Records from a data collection
—————

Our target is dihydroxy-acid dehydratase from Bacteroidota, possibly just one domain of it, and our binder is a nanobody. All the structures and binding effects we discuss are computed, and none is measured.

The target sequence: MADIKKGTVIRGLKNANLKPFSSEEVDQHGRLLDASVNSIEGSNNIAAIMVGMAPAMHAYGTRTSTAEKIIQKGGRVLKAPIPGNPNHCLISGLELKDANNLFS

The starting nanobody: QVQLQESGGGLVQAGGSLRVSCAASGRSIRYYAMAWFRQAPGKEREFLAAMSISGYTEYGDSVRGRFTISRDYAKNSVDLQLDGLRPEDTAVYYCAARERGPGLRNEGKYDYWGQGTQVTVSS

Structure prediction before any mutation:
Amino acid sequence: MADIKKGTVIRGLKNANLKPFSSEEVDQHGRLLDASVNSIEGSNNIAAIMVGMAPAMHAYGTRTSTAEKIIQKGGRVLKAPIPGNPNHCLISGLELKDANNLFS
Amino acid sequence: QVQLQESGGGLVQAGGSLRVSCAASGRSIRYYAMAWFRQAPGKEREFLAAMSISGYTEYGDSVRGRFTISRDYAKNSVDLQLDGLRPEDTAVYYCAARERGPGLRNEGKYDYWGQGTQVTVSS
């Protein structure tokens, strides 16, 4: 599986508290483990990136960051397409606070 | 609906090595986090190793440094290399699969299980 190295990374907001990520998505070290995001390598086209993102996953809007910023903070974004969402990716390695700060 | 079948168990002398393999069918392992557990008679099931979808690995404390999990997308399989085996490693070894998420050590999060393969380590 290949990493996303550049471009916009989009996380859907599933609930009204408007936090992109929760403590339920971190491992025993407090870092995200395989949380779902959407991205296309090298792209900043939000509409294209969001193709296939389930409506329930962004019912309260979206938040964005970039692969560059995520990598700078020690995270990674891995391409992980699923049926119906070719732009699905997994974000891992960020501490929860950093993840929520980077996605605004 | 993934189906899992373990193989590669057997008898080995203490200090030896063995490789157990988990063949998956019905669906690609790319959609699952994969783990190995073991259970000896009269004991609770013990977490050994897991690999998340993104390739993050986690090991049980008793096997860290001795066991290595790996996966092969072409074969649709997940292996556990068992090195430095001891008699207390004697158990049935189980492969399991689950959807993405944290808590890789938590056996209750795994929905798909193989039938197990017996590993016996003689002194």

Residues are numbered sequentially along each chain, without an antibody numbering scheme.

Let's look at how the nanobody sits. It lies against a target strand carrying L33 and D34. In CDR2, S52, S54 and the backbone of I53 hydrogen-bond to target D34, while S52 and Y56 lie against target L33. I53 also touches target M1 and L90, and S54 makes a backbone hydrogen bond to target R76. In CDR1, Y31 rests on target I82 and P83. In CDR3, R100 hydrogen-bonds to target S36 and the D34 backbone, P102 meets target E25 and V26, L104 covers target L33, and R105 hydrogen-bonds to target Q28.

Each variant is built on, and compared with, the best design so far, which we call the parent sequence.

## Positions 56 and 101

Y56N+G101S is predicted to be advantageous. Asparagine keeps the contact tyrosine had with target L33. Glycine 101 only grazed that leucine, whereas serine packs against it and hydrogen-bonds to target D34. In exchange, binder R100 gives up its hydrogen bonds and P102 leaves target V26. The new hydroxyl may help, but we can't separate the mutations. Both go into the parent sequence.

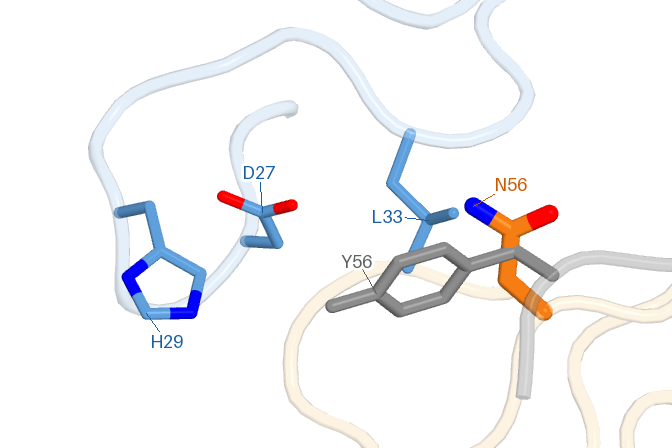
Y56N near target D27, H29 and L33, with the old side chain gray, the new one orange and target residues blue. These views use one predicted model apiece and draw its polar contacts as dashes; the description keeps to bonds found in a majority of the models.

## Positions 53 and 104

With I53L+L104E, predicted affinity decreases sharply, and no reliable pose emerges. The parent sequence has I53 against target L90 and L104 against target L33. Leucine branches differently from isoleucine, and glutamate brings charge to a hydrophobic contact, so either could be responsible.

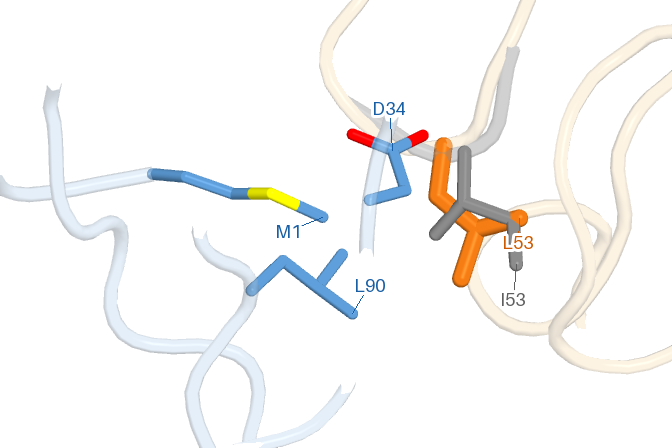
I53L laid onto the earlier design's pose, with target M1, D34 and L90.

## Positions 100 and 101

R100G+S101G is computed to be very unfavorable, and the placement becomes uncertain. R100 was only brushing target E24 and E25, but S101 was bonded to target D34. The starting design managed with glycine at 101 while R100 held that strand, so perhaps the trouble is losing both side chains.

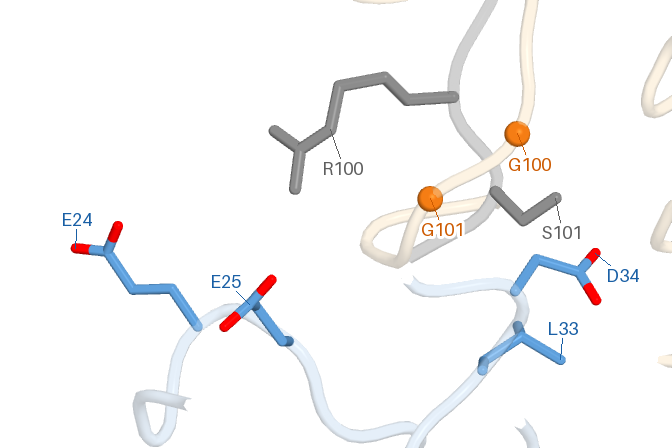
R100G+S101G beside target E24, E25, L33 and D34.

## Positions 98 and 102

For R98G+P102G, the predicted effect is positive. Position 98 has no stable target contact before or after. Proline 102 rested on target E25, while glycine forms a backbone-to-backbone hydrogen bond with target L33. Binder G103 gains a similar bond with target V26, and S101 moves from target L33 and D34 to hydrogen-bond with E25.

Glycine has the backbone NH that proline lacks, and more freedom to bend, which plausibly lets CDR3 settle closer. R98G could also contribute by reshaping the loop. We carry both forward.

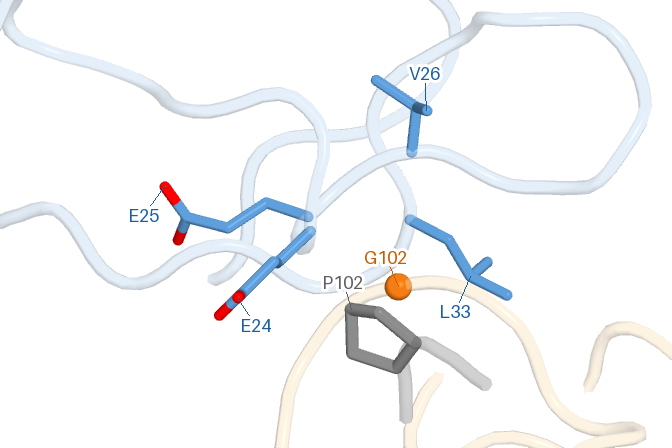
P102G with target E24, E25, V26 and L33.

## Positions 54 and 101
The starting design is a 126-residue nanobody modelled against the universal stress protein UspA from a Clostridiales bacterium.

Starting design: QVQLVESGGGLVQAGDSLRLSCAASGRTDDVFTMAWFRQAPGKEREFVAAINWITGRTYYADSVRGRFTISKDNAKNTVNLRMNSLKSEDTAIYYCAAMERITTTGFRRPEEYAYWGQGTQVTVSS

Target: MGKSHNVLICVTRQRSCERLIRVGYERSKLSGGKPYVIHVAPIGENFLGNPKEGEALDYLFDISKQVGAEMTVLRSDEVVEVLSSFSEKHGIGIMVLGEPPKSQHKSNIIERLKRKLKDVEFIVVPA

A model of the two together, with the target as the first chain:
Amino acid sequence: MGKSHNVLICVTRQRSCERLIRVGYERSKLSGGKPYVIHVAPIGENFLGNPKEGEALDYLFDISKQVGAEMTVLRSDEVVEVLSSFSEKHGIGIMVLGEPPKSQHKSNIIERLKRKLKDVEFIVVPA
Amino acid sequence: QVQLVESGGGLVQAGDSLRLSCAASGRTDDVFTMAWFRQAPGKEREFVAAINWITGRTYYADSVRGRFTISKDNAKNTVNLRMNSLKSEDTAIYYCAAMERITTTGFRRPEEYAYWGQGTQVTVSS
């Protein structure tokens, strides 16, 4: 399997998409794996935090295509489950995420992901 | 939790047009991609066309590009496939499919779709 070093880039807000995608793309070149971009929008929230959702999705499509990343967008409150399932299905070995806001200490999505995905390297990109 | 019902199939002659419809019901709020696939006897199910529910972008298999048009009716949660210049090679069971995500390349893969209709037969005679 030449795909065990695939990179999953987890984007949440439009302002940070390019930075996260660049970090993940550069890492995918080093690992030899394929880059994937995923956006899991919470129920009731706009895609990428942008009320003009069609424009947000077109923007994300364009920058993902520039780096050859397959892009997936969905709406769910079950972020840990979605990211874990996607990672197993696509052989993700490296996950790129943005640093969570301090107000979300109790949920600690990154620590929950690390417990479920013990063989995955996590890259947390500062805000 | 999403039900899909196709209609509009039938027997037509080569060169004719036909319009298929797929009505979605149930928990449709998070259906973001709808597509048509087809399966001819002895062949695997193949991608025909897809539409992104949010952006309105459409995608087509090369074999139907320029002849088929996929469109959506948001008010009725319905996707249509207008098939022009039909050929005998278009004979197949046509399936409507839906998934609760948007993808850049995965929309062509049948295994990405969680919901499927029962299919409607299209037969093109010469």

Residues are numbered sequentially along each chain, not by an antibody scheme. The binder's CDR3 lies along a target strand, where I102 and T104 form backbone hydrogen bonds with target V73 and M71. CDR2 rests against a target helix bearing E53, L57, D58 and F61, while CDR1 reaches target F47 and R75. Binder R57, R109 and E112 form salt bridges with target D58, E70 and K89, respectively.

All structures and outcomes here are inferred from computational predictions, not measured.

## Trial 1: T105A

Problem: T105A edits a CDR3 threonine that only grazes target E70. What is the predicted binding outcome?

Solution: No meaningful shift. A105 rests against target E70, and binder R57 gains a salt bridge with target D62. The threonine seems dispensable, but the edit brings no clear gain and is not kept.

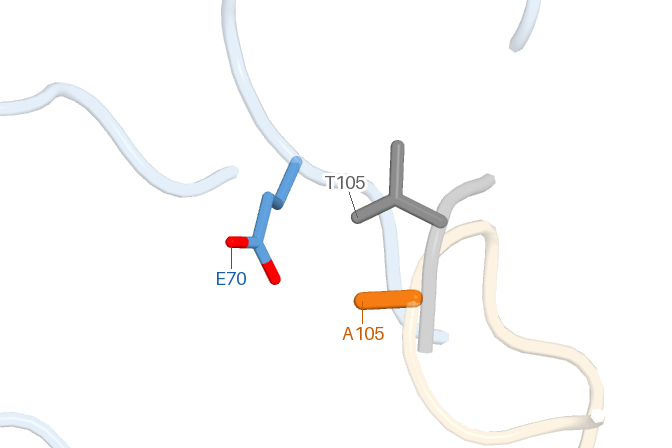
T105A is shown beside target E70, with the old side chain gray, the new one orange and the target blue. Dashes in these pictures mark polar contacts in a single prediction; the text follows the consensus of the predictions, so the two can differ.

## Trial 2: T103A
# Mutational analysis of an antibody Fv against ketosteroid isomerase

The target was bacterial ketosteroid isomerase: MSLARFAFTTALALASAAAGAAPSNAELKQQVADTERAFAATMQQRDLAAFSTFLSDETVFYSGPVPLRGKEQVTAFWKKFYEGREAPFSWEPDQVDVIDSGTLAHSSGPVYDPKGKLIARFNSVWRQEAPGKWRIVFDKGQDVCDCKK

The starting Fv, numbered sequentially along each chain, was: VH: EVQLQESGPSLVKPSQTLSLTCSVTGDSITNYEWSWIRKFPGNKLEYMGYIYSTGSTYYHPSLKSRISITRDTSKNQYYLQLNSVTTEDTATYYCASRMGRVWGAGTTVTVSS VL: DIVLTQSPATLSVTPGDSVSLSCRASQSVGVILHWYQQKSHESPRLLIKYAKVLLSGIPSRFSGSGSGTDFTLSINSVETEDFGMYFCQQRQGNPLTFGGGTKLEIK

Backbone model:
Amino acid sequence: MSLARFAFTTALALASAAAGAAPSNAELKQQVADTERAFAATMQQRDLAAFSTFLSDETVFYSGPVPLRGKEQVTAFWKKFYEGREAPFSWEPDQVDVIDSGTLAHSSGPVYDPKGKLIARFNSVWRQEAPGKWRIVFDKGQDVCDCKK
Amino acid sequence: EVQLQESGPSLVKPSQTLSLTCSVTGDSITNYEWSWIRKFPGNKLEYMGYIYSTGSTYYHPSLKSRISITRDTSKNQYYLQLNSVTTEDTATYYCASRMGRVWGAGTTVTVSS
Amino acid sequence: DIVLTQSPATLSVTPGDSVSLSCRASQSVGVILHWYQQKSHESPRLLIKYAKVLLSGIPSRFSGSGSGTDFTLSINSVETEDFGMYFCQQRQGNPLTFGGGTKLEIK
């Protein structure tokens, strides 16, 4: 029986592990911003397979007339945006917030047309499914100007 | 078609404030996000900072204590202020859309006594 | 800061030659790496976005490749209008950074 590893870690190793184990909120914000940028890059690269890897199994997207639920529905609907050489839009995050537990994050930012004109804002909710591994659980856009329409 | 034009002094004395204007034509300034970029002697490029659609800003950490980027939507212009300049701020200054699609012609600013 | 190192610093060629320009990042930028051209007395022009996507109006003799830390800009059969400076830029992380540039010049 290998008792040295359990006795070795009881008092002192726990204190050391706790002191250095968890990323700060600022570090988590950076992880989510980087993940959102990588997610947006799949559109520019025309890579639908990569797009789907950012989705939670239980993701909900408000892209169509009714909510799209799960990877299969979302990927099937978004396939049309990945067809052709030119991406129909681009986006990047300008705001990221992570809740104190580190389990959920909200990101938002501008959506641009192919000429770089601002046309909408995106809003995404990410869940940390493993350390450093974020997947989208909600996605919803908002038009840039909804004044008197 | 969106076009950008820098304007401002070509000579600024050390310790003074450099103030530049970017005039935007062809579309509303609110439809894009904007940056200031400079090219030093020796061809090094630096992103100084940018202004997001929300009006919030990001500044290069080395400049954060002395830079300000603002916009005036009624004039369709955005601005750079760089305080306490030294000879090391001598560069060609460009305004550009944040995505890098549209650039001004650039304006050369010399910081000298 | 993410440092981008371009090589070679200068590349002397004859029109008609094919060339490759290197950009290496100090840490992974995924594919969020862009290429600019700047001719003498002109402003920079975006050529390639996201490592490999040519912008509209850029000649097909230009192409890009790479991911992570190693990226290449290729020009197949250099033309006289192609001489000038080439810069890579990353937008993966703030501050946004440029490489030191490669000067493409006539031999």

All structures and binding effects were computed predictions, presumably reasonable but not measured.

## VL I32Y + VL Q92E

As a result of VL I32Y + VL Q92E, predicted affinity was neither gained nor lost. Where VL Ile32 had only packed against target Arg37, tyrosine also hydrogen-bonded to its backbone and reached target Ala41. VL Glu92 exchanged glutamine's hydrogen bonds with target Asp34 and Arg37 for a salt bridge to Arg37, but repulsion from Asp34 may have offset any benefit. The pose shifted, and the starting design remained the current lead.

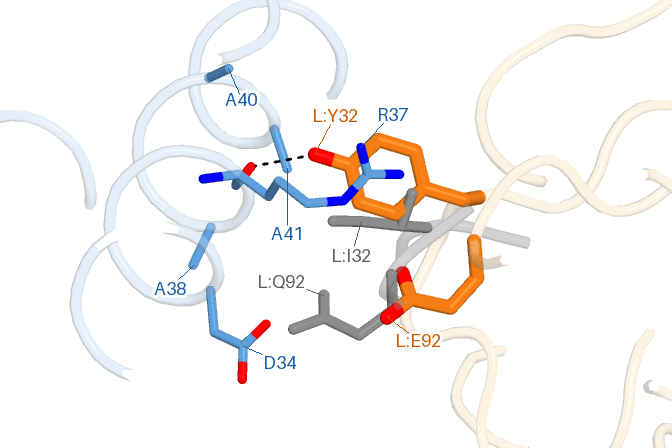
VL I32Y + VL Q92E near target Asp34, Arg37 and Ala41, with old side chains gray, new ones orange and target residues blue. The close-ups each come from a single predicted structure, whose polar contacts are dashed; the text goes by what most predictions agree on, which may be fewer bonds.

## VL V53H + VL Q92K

—————

[PROBLEM REQUIREMENTS] Write out each line above that contains the word "Positions".

[EXERCISE OUTPUT]
## Positions 56 and 101
## Positions 53 and 104
## Positions 100 and 101
## Positions 98 and 102
## Positions 54 and 101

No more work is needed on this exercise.